Oklahoma had a Statute that
set the drinking age at 21 for males, but only 18 for females. Several
males sued, claiming that the law amounted to gender discrimination, and was therefore a violation of the Equal
Protection Clause of the 14th
Amendment.
Oklahoma argued that there
was a rational basis for their
Statute, namely a statistically analysis of drunk driving laws that said
males were more likely to drive drunk than females.
See Reed v. Reed (404 U.S. 71 (1971)), which held that the
proper level of judicial review for gender discrimination
was rational basis review.
The male drinkers argued
that the vague statistical analysis could not support a strict
scrutiny review, as used in Frontiero
v. Richardson (411 U.S. 677 (1973)).
The US Supreme Court found the
Oklahoma law an unconstitutional violation of due process.

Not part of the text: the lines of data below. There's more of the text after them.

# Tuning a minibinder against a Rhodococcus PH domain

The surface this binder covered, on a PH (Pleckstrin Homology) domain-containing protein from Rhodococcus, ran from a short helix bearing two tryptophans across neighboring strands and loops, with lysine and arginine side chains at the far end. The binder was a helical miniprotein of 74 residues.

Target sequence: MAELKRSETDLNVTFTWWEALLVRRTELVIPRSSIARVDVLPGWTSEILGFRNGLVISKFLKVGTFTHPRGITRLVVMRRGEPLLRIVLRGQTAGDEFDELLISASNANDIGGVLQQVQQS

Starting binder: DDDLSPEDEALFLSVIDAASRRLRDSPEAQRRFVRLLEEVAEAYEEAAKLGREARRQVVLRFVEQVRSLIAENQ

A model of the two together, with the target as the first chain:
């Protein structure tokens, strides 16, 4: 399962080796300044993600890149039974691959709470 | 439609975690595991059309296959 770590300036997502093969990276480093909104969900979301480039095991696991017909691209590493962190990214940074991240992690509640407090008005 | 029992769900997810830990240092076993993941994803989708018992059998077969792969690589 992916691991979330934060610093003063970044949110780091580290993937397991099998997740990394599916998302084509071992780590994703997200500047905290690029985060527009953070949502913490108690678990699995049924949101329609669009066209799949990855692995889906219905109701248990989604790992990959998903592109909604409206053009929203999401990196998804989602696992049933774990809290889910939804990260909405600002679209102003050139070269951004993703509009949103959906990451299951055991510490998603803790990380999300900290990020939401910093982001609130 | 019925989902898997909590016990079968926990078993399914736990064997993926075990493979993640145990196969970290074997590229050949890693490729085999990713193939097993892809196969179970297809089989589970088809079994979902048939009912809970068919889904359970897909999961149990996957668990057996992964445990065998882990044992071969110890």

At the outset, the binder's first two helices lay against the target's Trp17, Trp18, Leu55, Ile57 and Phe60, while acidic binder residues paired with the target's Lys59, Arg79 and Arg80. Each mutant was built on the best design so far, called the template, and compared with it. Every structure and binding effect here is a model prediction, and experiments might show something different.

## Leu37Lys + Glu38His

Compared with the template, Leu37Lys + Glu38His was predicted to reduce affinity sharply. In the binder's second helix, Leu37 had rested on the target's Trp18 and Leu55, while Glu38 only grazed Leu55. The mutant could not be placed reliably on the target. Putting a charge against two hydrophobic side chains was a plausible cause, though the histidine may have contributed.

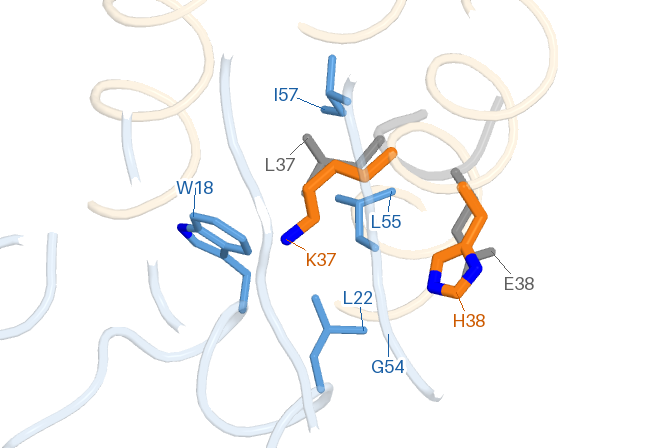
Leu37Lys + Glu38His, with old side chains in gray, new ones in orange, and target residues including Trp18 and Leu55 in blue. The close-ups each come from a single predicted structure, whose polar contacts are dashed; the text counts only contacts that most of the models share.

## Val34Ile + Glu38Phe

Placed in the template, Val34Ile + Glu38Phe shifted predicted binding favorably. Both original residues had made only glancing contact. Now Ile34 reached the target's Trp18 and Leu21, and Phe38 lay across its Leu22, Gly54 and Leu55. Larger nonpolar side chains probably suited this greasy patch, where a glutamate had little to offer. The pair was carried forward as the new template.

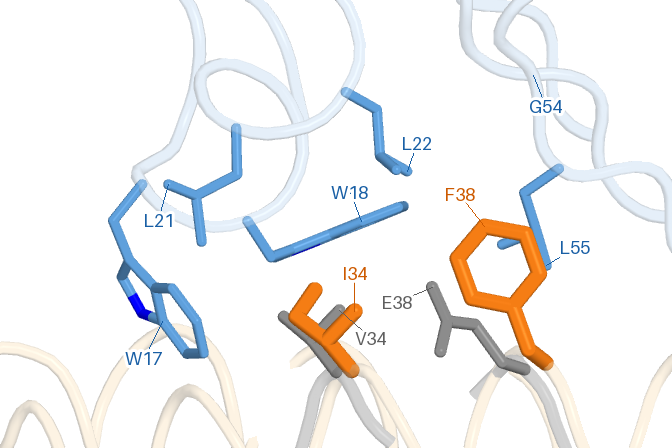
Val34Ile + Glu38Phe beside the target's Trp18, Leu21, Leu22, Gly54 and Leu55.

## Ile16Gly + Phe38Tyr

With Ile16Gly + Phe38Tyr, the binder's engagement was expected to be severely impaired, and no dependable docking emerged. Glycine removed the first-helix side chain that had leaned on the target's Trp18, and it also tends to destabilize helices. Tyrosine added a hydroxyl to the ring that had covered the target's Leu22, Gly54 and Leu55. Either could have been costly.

The US Supreme Court found
that in cases of gender discrimination, neither strict scrutiny nor rational basis
was the proper level of review.
Instead, the Court decided
to use intermediate scrutiny.
Intermediate scrutiny asks if a regulation involves important
governmental interests that are furthered by substantially related
means.
The Court found that the
statistics weren't related substantially enough to the Statute to
withstand intermediate scrutiny.
This case set the standard
that intermediate scrutiny is the
proper level of judicial review for cases of gender
discrimination.
Intermediate Scrutiny is used because the Justices weren't ready to
state that gender is a suspect classification, but they wanted to acknowledge that gender
discrimination is pervasive and based on immutable characteristics, and
so deserved more than just rational basis review.